Creating and Using Packages

To make types easier to find and use, to avoid naming conflicts, and to control access, programmers bundle groups of related types into packages.

Definition:

A package is a grouping of related types providing access protection and name space management. Note that types refers to classes, interfaces, enumerations, and annotation types. Enumerations and annotation types are special kinds of classes and interfaces, respectively, so types are often referred to in this lesson simply as classes and interfaces.

The types that are part of the Java platform are members of various packages that bundle classes by function: fundamental classes are in java.lang , classes for reading and writing (input and output) are in java.io , and so on. You can put your types in packages too.

Suppose you write a group of classes that represent graphic objects, such as circles, rectangles, lines, and points.

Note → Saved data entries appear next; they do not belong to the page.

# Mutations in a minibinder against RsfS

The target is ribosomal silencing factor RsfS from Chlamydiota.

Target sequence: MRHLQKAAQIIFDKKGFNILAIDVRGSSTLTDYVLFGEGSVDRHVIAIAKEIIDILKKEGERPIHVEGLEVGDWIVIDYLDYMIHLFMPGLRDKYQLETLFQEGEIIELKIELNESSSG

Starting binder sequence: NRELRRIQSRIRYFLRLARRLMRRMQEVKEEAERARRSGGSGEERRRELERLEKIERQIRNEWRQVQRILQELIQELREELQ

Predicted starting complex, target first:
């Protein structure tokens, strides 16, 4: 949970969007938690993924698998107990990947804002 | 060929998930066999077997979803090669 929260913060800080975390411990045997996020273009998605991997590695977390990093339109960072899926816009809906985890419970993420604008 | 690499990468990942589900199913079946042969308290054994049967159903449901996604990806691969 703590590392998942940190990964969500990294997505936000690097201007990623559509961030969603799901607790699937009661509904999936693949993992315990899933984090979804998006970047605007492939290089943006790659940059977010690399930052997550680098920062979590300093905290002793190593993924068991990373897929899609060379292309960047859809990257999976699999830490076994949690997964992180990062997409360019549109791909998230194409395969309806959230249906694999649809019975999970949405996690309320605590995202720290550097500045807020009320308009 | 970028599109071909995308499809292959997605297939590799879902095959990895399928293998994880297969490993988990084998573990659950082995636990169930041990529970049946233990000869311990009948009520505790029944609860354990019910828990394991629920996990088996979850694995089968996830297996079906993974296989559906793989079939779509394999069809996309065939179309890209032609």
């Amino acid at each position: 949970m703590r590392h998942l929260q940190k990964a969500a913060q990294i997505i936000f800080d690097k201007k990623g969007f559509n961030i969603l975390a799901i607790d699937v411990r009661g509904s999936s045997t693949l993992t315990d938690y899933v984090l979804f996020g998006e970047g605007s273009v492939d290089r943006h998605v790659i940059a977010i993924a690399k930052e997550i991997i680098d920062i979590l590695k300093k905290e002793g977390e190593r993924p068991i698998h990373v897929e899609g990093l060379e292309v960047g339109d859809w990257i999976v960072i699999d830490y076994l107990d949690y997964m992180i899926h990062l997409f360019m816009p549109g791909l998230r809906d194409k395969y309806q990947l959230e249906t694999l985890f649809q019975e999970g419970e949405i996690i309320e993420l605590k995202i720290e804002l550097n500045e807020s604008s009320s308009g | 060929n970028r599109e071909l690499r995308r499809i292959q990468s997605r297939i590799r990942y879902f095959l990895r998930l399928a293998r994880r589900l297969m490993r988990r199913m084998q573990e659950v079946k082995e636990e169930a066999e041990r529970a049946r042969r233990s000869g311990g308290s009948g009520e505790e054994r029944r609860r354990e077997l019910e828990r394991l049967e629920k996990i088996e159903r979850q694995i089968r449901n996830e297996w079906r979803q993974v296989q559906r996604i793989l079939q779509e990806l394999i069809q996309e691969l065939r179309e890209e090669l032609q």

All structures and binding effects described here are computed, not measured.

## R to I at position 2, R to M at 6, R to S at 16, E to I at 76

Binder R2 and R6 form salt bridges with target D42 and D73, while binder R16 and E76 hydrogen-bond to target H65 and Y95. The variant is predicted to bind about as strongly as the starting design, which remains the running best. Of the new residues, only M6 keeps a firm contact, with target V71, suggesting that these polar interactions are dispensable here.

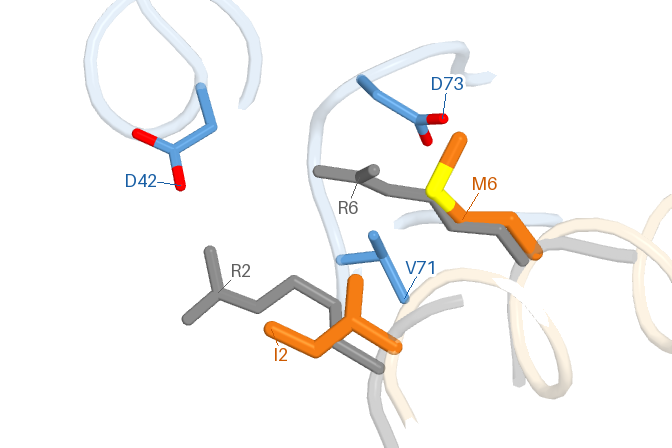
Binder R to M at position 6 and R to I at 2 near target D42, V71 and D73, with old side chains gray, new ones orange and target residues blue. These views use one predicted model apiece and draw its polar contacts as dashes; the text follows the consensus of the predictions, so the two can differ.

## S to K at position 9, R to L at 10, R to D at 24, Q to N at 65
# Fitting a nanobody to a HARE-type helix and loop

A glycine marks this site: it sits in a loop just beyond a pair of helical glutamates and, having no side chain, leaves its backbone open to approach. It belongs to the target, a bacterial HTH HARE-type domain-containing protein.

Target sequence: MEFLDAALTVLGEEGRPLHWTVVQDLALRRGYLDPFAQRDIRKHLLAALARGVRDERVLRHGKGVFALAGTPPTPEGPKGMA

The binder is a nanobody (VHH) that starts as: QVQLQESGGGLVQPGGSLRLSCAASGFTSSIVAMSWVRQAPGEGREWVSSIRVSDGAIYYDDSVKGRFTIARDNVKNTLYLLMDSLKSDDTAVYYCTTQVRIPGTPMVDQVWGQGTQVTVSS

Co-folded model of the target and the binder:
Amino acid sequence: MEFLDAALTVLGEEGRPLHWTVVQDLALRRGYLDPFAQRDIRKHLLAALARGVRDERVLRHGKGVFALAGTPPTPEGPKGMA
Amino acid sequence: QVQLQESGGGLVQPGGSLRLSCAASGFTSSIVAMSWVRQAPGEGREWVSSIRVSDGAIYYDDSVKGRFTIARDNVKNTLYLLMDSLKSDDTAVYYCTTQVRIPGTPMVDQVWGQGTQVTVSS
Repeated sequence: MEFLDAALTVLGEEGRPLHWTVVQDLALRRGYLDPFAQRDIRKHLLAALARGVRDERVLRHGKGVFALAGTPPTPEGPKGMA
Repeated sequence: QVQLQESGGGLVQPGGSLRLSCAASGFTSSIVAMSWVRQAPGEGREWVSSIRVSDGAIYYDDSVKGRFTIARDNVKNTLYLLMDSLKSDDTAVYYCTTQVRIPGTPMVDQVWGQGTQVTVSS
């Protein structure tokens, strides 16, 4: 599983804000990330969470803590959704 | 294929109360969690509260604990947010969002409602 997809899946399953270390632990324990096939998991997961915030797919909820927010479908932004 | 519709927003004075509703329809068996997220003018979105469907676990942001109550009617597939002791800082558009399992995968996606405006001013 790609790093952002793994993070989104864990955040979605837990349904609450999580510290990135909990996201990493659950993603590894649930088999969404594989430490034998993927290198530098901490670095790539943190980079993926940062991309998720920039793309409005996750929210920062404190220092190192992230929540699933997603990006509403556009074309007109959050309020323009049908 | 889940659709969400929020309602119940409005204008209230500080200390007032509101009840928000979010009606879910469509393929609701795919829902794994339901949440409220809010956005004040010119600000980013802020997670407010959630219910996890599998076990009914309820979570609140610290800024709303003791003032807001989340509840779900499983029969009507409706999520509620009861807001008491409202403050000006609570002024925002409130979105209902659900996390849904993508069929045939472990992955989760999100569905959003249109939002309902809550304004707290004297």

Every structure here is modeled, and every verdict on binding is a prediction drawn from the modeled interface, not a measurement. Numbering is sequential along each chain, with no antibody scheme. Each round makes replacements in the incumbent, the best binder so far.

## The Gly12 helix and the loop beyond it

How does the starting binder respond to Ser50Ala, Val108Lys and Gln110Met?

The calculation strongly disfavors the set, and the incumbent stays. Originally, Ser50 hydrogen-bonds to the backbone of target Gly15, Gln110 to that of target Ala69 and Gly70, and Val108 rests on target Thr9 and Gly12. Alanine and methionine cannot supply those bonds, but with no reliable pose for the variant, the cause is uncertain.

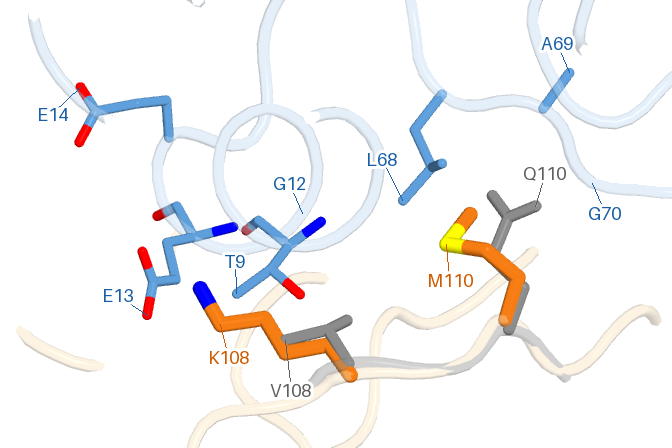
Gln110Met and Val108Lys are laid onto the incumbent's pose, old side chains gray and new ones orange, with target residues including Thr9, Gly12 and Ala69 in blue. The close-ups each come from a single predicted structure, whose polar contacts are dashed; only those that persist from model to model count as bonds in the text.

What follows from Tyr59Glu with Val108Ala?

You also write an interface, Draggable , that classes implement if they can be dragged with the mouse.

//in the Draggable.java file
public interface Draggable {
    ...
}

//in the Graphic.java file
public abstract class Graphic {
    ...
}

//in the Circle.java file
public class Circle extends Graphic
    implements Draggable {
    . . .
}

//in the Rectangle.java file
public class Rectangle extends Graphic
    implements Draggable {
    . . .
}

//in the Point.java file
public class Point extends Graphic
    implements Draggable {
    . . .
}

//in the Line.java file
public class Line extends Graphic
    implements Draggable {
    . . .
}

You should bundle these classes and the interface in a package for several reasons, including the following:

  • You and other programmers can easily determine that these types are related.

  • You and other programmers know where to find types that can provide graphics-related functions.

  • The names of your types won't conflict with the type names in other packages because the package creates a new namespace.

  • You can allow types within the package to have unrestricted access to one another yet still restrict access for types outside the package.